她也醉了,睡得无比香甜,睡到护士来拔点滴都没有感觉,睡到……
太阳西下了,一名护士走过来对着南宫肇说:“先生,不好意思,按照规定,你们不能在急诊室过夜,所以……”如果是重症,医院可以让他们办理住院手续,但患者是小感冒,又已退烧,医院实在无法留人。
“我知道,不好意思。”南宫肇对护士轻点头,转身轻摇云芸。“小芸,醒一醒,如果你还想睡,我送你到汽车旅馆再睡。”
她还是闭着眼,又睡了大概两、三分钟,才迷迷糊糊打着哈欠。“唔……谁啊?”
“小芸,是我,南宫,你退烧了,点滴也打完了,你如果还想睡,我送你到汽车旅馆睡好下好?”

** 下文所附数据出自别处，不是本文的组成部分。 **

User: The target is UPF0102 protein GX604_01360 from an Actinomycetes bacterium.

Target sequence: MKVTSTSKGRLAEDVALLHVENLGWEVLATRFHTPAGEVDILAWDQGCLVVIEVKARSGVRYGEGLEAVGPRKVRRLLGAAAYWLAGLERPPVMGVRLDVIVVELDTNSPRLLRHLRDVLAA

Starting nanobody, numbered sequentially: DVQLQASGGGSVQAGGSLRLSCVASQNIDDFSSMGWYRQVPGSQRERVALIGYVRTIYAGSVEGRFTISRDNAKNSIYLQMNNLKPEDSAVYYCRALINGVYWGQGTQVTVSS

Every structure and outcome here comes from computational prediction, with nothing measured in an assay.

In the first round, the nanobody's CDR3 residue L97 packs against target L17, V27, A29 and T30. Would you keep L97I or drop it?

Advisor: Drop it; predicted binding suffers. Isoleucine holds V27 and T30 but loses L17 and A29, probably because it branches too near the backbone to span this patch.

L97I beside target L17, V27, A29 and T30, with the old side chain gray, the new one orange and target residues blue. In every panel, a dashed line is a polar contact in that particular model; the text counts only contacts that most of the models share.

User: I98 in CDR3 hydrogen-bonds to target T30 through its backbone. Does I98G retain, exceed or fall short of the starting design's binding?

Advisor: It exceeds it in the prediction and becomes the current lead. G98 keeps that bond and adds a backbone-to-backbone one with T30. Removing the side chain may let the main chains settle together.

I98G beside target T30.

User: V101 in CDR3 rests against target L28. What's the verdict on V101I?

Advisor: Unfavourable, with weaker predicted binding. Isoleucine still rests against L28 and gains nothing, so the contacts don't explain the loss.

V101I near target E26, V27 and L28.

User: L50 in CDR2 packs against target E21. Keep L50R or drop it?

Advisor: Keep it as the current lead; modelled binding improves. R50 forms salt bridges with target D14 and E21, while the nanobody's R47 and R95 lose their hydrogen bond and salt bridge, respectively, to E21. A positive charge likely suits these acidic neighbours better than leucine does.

“南宫?”这个名宇一窜入脑海,她好像被雷劈了一下,霍地睁大眼。“真的是你,南宫!”
如果方才睡梦中带给她那种熟悉安全感的人是南宫肇,那么八年前,她差点肺炎,照顾她一天一夜,让她首度感受到温柔与深情的人又是谁?
那个拨动她少女心弦,教会她什么叫爱恋的男人,莫非是南宫肇,而不是夏侯封?
天啊!怎么会这样?她一直爱错了人,思念错了对象?
上帝,这个玩笑开大了!
第九章
南宫肇先带云芸去吃饭,吃饱后找一家干净的汽车旅馆休息,看她吃下药,躺在床上睡着后,再蹑手蹑脚走出去。

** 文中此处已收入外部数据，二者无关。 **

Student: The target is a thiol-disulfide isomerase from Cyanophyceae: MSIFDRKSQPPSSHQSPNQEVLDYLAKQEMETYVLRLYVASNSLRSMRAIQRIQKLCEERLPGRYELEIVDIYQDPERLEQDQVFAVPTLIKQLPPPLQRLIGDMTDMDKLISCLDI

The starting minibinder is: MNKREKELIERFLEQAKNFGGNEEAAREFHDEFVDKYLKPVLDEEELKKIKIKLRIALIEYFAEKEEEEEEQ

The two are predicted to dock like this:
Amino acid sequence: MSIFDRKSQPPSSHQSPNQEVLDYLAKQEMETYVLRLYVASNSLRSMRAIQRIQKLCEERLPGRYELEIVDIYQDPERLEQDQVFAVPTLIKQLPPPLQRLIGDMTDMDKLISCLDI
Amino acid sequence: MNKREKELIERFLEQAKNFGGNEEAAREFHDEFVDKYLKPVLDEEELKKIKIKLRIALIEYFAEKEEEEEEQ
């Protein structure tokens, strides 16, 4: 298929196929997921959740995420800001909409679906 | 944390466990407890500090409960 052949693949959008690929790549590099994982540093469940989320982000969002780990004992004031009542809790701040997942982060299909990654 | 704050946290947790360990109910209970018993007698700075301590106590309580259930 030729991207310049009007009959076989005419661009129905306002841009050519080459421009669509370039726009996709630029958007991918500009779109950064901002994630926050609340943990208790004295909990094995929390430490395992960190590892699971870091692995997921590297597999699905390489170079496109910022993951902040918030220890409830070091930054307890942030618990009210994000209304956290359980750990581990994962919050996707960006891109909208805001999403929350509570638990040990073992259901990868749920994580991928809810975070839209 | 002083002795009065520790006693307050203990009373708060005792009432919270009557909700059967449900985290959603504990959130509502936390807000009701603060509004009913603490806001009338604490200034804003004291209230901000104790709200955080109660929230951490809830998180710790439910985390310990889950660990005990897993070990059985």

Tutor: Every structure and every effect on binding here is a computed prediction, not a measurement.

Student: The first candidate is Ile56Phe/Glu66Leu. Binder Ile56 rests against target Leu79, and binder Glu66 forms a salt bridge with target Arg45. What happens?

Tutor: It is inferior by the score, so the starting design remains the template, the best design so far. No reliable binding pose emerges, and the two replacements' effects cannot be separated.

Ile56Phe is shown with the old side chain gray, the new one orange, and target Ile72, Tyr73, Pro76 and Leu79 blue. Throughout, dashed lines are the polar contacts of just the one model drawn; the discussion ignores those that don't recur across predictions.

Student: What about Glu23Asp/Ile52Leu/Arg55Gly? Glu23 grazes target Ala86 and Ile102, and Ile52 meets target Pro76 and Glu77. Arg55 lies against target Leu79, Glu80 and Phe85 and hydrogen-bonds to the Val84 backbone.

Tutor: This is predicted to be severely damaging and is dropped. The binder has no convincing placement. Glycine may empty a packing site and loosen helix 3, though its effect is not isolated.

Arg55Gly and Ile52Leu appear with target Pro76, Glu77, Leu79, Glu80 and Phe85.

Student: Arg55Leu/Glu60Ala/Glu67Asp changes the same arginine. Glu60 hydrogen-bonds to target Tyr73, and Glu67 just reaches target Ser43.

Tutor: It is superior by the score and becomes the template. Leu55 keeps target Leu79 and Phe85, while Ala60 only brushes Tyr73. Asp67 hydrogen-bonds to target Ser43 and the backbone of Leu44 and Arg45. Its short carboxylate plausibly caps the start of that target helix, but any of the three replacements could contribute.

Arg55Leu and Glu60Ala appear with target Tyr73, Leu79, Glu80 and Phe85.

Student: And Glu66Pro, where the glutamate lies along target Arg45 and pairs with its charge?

他没瞧见,他前脚刚离开,她便睁开了眼,神色复杂地望着他消失在房门外的身影。
她没问他要去哪里,因为不必问也知道,他一定又为她的事奔波去了。
居然到现在才发现,他待她比父母、朋友、情人还要更温柔体贴。
那她呢?
对他的感觉一直是混乱的,小学时,当他是同学;上了国中,他是最明白她心思的知己,虽然不常一起出去玩,但她有心事的时候绝对会跟他说。
高中的日子与国中差不多,直到大考完毕,她病了一场,她还记得南宫肇在烈日下背着她跑半个小时送她到医院的景象,更忘不了在她半昏半醒间,那握着她的手,在耳边轻语呢喃让她安心的温柔话语。
她恋上了睡梦中那个低沉的声音,第一次发现有人可以依靠、被人疼宠是件如此幸福的事。
曾经,她以为那个声音属于夏侯封,所以他一跟她表白,她立刻接受了。
然后南宫肇突然决定提前当兵……现在想来,他一定是因为她跟夏侯封在交往,为免触景伤情,才藉兵役躲开他们。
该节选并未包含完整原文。